◆ PROBLEM TO WORK ON ◆
Pictures must not appear in your answer. Write out exactly the lines from the one with "H:R54 and H:T55" through the last line of the entries below.

[Stored dataset items]
"""
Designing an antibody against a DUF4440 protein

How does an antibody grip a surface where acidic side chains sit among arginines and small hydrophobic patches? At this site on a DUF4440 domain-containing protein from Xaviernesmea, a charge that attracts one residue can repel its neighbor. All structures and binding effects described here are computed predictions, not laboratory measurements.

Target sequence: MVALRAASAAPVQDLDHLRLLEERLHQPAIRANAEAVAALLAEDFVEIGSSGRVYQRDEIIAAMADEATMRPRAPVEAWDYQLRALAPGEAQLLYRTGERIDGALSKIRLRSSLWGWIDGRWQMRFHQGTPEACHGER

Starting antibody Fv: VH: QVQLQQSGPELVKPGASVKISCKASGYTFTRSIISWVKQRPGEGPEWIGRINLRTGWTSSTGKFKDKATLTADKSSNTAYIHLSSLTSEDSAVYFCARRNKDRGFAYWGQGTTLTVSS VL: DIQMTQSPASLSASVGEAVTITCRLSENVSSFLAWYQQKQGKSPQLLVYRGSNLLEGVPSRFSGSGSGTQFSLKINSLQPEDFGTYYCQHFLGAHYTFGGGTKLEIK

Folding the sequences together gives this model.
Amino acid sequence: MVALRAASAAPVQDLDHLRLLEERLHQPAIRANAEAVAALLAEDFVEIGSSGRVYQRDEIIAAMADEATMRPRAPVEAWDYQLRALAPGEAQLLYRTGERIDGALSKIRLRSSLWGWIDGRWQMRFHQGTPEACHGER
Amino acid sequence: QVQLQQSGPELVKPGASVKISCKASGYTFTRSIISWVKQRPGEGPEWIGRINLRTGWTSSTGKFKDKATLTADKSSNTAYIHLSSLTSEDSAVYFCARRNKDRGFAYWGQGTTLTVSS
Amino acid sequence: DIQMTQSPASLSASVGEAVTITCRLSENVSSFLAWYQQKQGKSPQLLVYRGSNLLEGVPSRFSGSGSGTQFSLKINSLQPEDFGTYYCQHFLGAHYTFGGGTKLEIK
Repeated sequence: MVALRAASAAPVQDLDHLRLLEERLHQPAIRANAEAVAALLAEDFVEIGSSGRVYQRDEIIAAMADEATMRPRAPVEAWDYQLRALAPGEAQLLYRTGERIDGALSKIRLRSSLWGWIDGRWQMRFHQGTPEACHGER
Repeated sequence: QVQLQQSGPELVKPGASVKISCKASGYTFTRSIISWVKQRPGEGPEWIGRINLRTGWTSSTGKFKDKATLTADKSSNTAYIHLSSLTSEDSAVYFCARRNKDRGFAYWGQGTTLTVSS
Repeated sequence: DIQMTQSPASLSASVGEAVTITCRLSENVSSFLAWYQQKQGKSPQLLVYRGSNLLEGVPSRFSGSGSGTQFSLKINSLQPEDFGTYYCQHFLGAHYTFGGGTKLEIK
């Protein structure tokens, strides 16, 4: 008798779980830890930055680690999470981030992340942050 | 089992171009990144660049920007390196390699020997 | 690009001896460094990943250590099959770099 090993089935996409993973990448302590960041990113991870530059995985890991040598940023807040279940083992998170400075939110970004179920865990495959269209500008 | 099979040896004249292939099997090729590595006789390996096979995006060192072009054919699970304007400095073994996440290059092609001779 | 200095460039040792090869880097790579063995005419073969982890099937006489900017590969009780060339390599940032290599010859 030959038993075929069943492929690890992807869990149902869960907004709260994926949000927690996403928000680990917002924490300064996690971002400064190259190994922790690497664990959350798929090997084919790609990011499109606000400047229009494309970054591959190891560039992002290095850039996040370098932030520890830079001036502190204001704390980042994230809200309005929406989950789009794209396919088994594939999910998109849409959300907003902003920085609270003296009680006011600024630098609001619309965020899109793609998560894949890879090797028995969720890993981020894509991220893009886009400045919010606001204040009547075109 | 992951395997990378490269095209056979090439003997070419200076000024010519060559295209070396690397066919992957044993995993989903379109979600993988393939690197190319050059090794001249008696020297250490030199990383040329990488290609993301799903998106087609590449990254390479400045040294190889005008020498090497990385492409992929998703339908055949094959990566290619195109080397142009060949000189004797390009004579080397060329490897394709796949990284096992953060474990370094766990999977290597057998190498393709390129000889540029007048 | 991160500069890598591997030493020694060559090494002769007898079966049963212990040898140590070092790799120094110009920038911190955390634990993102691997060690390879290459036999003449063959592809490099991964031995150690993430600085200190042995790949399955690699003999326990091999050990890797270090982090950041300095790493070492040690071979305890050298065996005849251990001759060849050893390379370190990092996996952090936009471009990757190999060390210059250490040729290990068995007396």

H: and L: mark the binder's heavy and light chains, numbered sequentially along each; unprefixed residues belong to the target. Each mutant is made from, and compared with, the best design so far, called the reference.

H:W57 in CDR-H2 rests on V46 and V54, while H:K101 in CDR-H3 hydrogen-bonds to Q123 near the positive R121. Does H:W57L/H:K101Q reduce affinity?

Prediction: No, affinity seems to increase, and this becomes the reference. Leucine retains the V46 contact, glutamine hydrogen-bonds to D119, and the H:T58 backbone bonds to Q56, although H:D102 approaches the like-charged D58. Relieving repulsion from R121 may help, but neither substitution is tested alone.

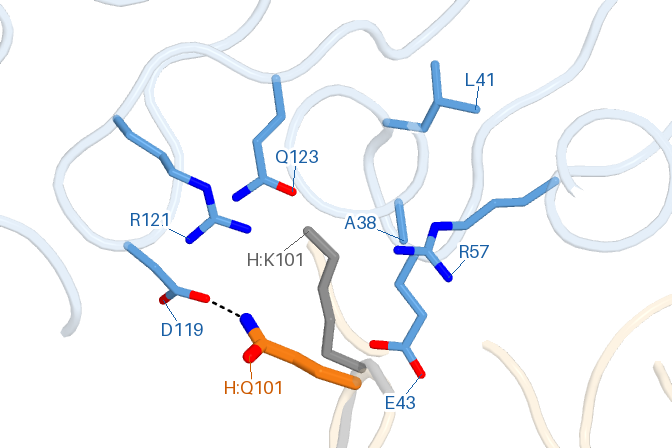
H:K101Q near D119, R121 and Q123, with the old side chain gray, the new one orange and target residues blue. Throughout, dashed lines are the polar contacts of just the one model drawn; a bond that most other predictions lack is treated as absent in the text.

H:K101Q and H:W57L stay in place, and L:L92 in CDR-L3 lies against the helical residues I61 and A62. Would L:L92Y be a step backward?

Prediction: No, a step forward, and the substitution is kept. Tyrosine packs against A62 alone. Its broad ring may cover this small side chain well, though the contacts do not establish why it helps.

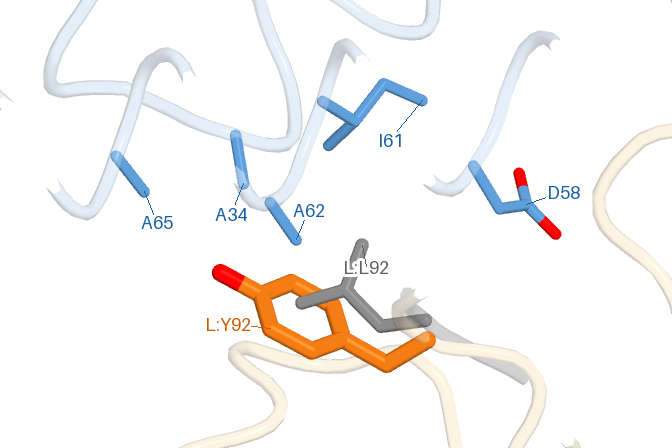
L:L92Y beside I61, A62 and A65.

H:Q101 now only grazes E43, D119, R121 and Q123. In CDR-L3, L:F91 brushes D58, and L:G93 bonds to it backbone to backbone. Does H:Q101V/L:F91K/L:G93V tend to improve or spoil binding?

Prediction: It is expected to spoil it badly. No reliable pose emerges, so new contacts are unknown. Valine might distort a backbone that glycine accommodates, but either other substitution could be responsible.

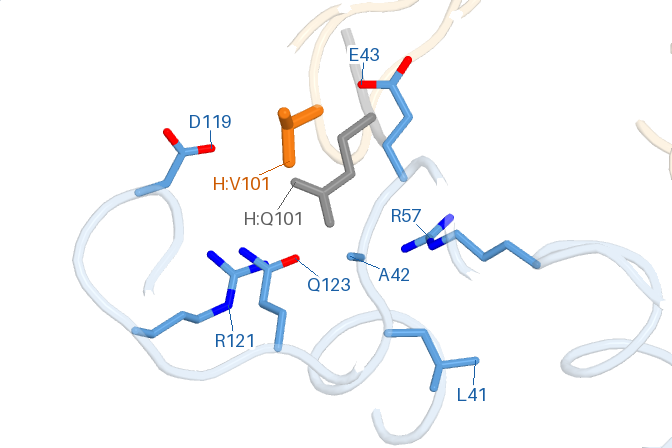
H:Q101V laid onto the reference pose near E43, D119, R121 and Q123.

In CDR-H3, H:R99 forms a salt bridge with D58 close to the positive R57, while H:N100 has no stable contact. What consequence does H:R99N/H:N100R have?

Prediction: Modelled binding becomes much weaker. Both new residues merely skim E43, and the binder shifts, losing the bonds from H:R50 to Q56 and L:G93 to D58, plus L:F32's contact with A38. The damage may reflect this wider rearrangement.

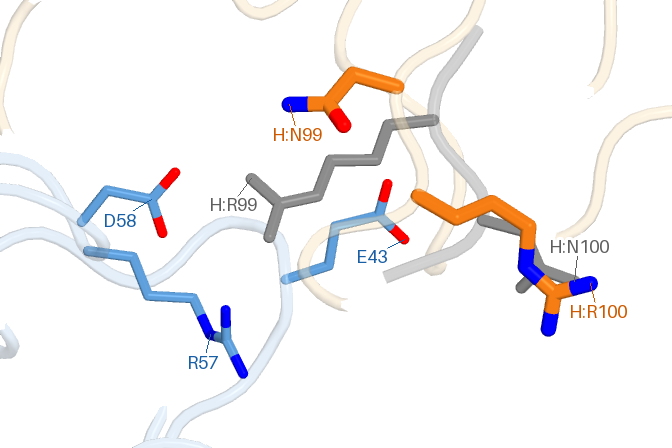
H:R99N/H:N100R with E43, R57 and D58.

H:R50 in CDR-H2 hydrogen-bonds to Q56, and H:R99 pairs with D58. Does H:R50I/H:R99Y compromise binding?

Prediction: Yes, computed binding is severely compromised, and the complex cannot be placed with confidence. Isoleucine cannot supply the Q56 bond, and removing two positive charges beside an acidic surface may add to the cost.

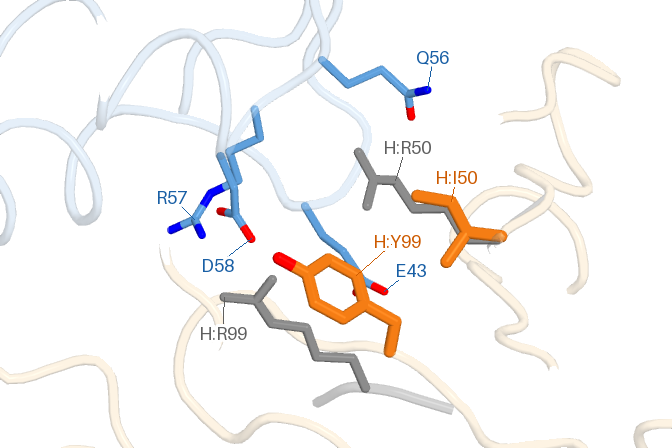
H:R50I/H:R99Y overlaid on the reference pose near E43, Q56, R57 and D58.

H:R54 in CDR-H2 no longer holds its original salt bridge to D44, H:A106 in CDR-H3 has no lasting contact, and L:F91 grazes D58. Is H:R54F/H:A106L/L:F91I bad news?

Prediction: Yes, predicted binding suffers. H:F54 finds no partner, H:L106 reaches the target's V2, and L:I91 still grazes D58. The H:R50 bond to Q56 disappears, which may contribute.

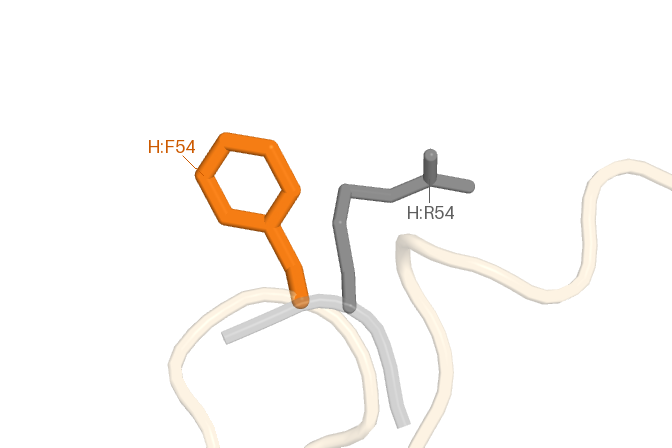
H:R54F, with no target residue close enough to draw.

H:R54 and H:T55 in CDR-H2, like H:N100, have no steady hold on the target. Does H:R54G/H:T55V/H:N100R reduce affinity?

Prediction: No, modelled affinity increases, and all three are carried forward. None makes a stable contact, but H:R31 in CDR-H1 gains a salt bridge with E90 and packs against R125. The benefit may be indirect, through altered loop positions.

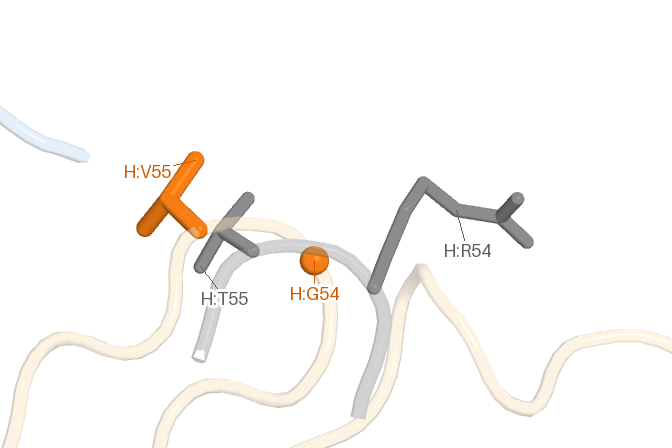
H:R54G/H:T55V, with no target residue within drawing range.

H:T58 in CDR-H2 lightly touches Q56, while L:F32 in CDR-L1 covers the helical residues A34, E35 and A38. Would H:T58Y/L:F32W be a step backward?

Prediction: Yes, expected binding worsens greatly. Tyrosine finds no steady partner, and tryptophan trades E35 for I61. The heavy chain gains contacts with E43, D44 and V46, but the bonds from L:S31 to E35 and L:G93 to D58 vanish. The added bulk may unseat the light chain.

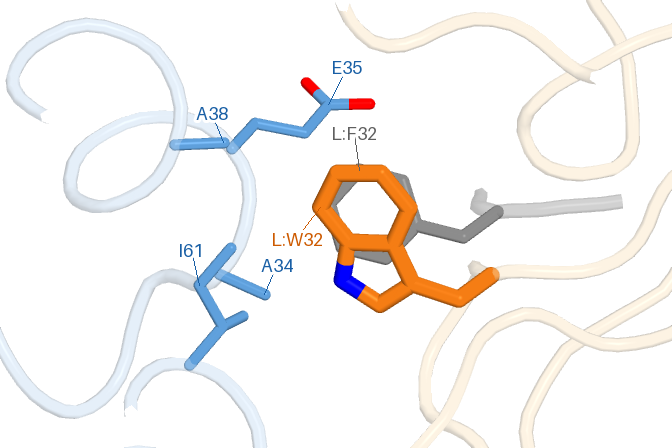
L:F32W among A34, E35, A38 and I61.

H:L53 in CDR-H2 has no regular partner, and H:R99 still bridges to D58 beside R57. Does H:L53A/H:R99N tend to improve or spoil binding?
"""
◆ TASK RESPONSE ◆
H:R54 and H:T55 in CDR-H2, like H:N100, have no steady hold on the target. Does H:R54G/H:T55V/H:N100R reduce affinity?

Prediction: No, modelled affinity increases, and all three are carried forward. None makes a stable contact, but H:R31 in CDR-H1 gains a salt bridge with E90 and packs against R125. The benefit may be indirect, through altered loop positions.

H:R54G/H:T55V, with no target residue within drawing range.

H:T58 in CDR-H2 lightly touches Q56, while L:F32 in CDR-L1 covers the helical residues A34, E35 and A38. Would H:T58Y/L:F32W be a step backward?

Prediction: Yes, expected binding worsens greatly. Tyrosine finds no steady partner, and tryptophan trades E35 for I61. The heavy chain gains contacts with E43, D44 and V46, but the bonds from L:S31 to E35 and L:G93 to D58 vanish. The added bulk may unseat the light chain.

L:F32W among A34, E35, A38 and I61.

H:L53 in CDR-H2 has no regular partner, and H:R99 still bridges to D58 beside R57. Does H:L53A/H:R99N tend to improve or spoil binding?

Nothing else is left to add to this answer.